REQUIRED WORK:
Which lines of the records contain the word "bridge"? Show each of them.

--- GIVEN ENTRIES Enclosed Below ---

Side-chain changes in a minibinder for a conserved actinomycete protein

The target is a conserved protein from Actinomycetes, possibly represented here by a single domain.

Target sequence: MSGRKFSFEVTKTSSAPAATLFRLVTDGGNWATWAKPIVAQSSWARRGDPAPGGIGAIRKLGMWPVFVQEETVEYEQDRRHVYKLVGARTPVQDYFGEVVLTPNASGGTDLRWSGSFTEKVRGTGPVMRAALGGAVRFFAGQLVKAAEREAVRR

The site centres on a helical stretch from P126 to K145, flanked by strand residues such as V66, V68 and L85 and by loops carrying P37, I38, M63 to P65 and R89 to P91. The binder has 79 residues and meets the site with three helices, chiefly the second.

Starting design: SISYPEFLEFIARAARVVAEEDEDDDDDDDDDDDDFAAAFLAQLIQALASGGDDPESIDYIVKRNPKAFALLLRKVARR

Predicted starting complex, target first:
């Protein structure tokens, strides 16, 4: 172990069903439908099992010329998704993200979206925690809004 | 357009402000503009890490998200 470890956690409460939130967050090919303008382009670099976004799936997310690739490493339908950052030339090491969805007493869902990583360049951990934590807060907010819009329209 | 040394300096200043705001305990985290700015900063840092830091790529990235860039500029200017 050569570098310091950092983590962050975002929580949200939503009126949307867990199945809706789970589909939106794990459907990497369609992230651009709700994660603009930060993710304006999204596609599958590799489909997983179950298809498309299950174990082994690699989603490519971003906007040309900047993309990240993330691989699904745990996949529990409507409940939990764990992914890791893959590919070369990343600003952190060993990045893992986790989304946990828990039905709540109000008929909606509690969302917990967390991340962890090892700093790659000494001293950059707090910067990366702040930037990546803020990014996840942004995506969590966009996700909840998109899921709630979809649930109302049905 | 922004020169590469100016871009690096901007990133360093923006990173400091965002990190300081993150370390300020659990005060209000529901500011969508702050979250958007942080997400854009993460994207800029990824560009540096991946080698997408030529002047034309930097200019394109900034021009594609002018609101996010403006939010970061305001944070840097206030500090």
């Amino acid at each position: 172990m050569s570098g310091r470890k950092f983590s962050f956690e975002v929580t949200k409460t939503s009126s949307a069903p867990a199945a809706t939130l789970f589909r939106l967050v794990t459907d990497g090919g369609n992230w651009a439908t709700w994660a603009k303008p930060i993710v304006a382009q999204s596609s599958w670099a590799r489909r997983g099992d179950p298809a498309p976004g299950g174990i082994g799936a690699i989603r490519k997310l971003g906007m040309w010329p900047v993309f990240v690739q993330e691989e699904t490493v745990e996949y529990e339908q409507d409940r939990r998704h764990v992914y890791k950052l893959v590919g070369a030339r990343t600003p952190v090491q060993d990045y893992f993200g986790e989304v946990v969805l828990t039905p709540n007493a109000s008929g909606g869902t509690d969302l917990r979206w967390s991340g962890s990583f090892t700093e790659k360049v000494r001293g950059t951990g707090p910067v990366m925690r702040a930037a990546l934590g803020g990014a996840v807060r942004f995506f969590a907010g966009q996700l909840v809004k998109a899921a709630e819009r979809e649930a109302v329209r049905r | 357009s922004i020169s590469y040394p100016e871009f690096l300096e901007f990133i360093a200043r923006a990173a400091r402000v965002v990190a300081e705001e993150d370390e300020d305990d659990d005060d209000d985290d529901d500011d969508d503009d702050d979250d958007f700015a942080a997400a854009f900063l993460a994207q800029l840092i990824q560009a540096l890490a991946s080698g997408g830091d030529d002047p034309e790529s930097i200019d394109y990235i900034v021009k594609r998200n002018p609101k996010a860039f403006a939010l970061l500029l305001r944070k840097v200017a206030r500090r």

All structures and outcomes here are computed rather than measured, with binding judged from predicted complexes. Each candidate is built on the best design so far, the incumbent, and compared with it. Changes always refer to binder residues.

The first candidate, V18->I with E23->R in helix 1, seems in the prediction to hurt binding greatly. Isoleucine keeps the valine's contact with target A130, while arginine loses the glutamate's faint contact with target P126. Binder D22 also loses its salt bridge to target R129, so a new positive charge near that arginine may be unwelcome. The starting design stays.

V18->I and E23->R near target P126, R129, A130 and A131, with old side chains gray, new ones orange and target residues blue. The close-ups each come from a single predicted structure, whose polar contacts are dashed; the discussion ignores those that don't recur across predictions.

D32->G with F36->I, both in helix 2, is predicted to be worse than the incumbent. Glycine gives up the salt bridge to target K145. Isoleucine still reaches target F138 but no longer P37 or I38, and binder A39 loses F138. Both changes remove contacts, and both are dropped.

--- End of Enclosed GIVEN ENTRIES ---

ANSWER TO THIS PROBLEM:
The first candidate, V18->I with E23->R in helix 1, seems in the prediction to hurt binding greatly. Isoleucine keeps the valine's contact with target A130, while arginine loses the glutamate's faint contact with target P126. Binder D22 also loses its salt bridge to target R129, so a new positive charge near that arginine may be unwelcome. The starting design stays.
D32->G with F36->I, both in helix 2, is predicted to be worse than the incumbent. Glycine gives up the salt bridge to target K145. Isoleucine still reaches target F138 but no longer P37 or I38, and binder A39 loses F138. Both changes remove contacts, and both are dropped.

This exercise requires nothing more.